▶ [RECORDS PROVIDED]
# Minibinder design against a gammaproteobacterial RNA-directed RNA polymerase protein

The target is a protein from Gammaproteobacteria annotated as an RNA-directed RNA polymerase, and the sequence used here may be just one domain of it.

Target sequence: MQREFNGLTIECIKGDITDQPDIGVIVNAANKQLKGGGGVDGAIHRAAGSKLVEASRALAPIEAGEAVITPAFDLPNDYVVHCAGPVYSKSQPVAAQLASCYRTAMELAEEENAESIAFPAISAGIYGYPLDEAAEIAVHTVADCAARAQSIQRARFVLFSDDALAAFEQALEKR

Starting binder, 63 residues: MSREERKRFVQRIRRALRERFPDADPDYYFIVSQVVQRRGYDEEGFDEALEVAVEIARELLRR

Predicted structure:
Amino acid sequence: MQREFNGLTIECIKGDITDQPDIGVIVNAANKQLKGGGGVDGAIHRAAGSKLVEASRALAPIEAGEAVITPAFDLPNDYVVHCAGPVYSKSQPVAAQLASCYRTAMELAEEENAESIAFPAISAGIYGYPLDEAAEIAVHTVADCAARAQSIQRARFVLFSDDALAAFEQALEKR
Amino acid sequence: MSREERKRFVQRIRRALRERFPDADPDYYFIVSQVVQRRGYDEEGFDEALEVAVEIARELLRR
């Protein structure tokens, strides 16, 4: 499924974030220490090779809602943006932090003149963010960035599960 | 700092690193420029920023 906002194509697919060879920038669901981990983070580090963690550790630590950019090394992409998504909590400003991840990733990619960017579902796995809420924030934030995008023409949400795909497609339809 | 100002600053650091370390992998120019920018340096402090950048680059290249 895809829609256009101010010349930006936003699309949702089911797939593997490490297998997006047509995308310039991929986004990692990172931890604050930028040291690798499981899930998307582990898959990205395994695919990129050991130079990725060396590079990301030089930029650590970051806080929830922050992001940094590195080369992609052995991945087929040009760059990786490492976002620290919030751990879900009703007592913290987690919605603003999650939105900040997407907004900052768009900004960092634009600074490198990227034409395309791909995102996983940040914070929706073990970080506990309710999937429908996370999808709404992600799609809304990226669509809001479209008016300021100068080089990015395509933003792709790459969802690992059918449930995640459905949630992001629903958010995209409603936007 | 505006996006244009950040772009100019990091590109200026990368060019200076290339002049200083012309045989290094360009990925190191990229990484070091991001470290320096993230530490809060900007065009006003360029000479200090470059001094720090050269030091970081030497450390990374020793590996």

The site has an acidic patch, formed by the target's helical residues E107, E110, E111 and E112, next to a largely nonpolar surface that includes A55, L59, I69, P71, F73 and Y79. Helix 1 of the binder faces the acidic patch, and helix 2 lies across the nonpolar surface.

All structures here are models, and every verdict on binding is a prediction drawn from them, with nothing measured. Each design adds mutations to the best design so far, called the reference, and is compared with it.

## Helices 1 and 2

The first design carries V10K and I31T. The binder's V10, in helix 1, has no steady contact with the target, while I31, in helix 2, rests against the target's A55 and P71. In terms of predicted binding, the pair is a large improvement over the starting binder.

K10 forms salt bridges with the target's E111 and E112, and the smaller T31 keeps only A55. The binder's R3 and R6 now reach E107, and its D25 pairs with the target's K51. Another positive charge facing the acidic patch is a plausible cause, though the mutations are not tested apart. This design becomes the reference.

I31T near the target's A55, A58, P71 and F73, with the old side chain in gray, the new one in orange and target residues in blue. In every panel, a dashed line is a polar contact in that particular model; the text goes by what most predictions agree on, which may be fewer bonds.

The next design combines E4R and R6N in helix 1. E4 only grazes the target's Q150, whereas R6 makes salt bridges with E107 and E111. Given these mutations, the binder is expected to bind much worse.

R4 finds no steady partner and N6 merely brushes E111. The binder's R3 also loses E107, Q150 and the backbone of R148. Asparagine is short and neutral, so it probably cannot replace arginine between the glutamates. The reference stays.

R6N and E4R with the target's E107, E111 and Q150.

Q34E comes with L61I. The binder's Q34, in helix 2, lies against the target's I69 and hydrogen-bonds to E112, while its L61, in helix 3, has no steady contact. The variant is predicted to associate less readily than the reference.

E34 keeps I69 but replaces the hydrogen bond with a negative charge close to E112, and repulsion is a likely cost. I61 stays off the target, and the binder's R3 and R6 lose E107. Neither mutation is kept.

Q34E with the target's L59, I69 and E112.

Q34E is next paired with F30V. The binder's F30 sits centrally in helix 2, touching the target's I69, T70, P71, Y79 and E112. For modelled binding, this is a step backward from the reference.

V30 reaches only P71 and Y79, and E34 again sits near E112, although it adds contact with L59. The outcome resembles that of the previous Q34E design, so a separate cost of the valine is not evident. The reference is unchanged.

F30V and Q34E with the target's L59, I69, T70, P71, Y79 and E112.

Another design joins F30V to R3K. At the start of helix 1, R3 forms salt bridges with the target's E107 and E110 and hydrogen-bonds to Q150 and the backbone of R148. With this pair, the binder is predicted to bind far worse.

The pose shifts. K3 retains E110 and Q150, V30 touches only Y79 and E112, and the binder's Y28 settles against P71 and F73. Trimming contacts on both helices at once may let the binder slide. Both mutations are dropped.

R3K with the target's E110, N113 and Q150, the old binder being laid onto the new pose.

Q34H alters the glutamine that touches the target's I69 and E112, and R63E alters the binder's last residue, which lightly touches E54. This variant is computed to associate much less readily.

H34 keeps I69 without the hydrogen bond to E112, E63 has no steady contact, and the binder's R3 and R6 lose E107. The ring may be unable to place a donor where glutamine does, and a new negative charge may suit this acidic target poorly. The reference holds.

▶ [EXERCISE INSTRUCTIONS] How many lines of the listing include the string "next"? Answer with the number alone.

▶ [SOLUTION TO THIS PROBLEM] 3